Een los contactje. Over het verlies van privacy. (2012)
Het is een klein doosje; het past gemakkelijk in een binnenzak. Maar je kunt er één terabyte aan informatie op zetten. Op deze externe harde schijf past alle tekst uit een grote universiteitsbibliotheek. Ik kocht zo’n technisch wondertje voor 120 Euro en nog diezelfde dag stonden er alle notulen op van het Amsterdams Sociologisch Tijdschrift sinds 1987, al mijn tentamens van de laatste kwart eeuw, maar ook alle sonates van Scarlatti, al mijn op video vastgelegde hoorcolleges en natuurlijk heel veel vakantiefilmpjes. En mijn dagboek. Daarin staan overwegingen, die het soms, zoals in dit geval, tot een column brengen, maar er staan ook persoonlijker notities in, geschreven voor geen andere lezer dan mijn verhoopte later ik.

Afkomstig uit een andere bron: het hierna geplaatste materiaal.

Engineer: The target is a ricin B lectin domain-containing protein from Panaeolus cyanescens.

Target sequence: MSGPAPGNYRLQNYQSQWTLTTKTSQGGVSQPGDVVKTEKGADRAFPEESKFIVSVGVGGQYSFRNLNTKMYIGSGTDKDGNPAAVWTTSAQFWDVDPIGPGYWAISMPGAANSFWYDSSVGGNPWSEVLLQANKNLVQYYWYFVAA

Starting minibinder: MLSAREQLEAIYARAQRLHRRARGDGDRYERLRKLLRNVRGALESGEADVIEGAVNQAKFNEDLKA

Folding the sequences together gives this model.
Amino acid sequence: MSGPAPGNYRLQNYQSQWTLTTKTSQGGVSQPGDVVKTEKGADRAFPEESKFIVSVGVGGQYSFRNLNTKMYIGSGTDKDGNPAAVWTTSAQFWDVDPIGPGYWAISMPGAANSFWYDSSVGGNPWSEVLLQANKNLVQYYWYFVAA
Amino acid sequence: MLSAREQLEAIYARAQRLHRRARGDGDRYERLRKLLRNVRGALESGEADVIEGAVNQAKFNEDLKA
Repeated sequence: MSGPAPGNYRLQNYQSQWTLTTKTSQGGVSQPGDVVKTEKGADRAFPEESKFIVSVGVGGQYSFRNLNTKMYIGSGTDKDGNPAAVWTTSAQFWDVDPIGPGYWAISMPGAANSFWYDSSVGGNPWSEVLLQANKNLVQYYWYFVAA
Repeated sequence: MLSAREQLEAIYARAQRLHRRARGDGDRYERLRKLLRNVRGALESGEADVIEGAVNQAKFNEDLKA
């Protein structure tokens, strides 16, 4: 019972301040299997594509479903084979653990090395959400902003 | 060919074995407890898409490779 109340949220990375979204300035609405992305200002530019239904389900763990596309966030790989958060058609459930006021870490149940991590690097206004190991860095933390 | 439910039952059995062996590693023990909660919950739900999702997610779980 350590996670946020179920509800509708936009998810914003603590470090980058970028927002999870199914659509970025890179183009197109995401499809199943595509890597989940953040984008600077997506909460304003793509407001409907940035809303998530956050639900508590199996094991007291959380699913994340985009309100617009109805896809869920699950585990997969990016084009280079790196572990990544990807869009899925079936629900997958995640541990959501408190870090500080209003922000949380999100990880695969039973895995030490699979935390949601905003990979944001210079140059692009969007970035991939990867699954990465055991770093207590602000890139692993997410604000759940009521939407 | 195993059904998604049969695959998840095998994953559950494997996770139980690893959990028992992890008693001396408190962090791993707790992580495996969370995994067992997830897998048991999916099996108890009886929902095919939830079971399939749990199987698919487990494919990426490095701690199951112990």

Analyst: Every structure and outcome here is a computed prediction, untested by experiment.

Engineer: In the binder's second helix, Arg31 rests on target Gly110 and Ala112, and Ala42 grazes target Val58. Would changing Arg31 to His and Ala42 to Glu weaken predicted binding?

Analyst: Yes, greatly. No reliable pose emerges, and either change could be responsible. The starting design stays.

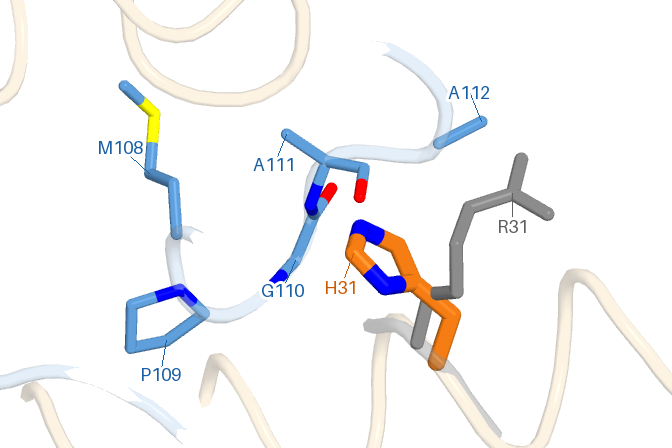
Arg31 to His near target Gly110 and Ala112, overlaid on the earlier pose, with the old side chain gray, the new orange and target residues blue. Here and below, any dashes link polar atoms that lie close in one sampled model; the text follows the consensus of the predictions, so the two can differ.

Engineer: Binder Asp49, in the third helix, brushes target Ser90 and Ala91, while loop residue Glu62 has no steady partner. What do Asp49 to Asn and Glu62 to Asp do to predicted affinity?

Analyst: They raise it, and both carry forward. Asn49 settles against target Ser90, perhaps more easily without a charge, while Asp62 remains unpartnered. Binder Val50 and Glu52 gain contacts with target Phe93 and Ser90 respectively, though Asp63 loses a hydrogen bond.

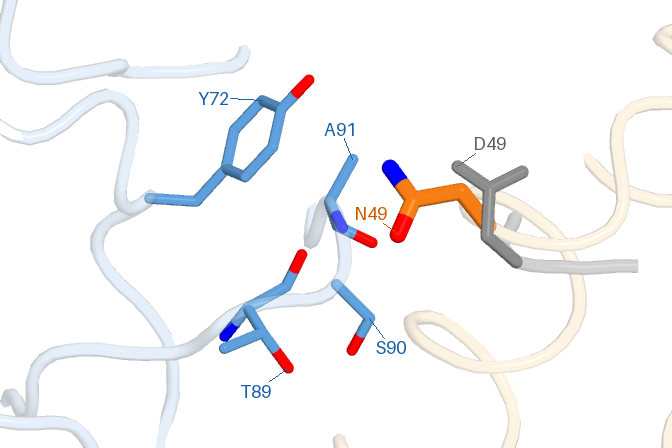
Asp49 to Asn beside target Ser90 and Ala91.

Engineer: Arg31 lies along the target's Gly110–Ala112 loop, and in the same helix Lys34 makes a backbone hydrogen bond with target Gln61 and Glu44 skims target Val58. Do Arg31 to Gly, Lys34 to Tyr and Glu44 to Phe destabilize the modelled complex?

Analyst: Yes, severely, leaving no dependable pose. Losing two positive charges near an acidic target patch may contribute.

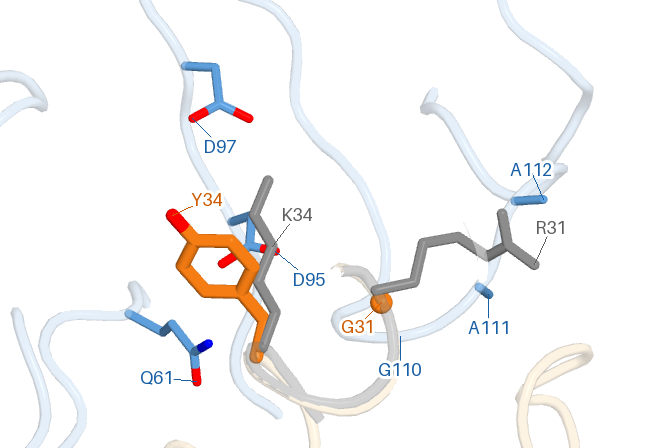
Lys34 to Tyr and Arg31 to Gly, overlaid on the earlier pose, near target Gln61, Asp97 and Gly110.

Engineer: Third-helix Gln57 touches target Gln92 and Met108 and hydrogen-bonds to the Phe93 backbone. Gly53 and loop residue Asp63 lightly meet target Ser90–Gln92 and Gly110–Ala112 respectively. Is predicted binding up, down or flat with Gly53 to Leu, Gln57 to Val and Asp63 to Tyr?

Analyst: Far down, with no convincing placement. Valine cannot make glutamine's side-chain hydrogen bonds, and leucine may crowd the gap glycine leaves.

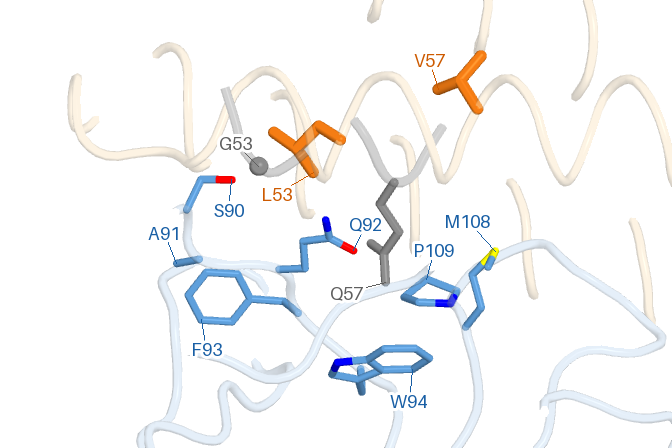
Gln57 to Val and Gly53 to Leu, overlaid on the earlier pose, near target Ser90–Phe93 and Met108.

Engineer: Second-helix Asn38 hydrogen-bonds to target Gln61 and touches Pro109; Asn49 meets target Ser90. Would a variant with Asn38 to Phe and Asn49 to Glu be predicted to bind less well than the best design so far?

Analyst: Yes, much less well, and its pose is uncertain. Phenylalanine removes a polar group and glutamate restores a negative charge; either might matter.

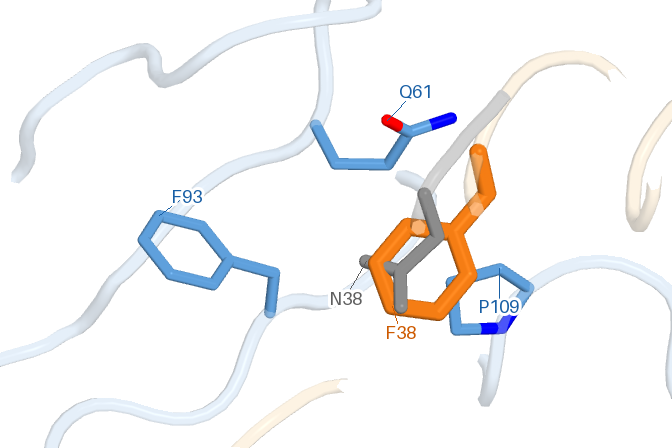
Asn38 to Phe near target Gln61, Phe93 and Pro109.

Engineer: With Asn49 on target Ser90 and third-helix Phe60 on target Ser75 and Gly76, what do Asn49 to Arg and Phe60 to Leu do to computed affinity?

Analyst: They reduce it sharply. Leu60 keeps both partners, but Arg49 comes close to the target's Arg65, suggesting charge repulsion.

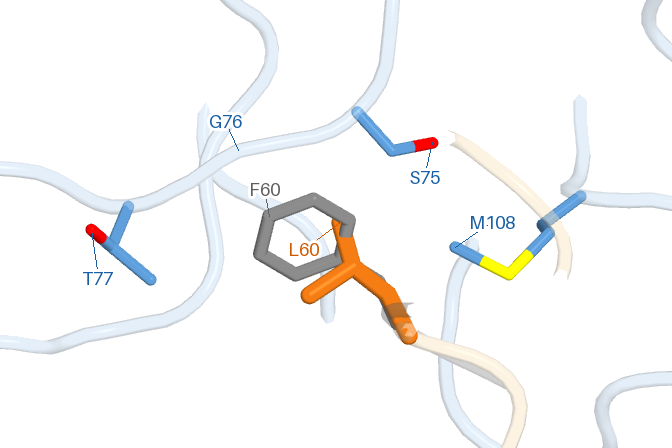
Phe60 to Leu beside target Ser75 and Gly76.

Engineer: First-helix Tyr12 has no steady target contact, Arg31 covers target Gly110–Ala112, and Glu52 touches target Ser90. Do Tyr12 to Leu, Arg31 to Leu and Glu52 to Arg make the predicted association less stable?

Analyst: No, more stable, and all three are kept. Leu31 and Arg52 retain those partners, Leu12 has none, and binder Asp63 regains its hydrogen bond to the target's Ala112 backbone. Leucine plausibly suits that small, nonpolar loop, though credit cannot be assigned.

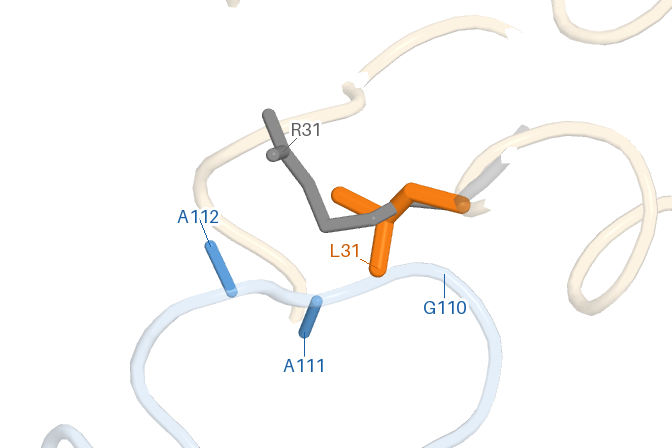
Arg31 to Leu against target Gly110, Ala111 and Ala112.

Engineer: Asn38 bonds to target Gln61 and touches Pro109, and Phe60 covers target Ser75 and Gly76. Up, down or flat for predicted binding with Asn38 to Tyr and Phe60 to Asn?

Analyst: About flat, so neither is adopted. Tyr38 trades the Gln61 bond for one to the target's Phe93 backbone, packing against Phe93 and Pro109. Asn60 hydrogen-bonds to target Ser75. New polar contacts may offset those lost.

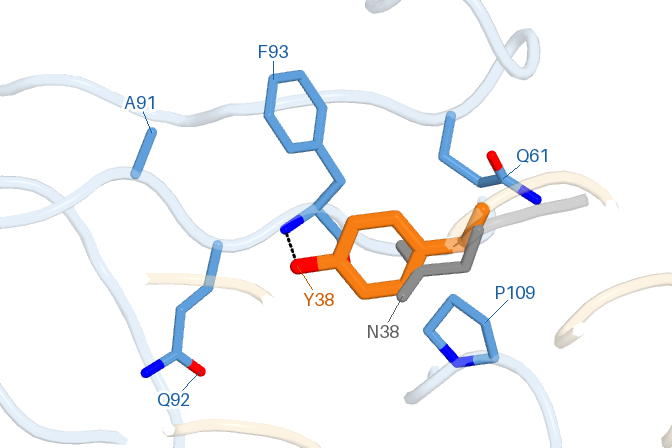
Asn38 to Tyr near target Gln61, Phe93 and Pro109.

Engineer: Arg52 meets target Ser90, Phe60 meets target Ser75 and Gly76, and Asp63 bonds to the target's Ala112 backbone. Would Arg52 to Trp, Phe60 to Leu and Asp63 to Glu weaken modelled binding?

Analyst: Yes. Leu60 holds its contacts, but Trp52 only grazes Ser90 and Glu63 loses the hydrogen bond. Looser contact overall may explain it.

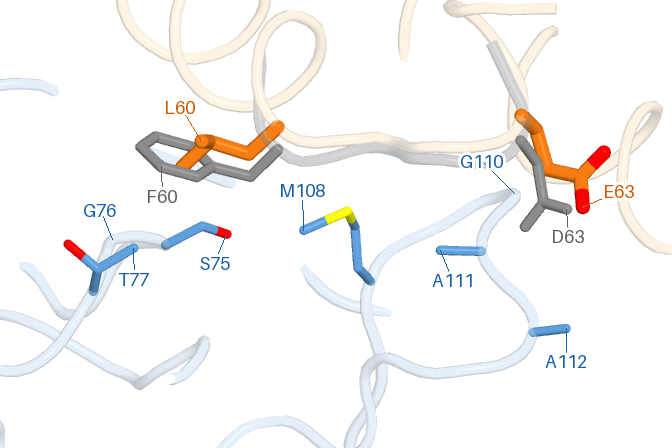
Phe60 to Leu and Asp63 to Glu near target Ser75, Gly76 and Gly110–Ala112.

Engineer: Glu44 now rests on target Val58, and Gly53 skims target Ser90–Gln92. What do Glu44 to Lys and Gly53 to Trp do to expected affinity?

Reeds na twee weken begon het apparaat te haperen. Het ene moment werkte het goed, het volgende moment deed het niets meer. Het probleem was snel duidelijk: duwde je het verbindingssnoertje naar boven, dat ging het controlelampje branden, duwde je het naar beneden, dan ging het lampje uit. In de jaren vijftig heette dat: ‘een los contactje’. Zuchtend pakte de oude electricien zijn soldeerbout, verbond de los geraakte draadjes en de radio speelde weer als vanouds. Maar zo gaat dat tegenwoordig niet meer.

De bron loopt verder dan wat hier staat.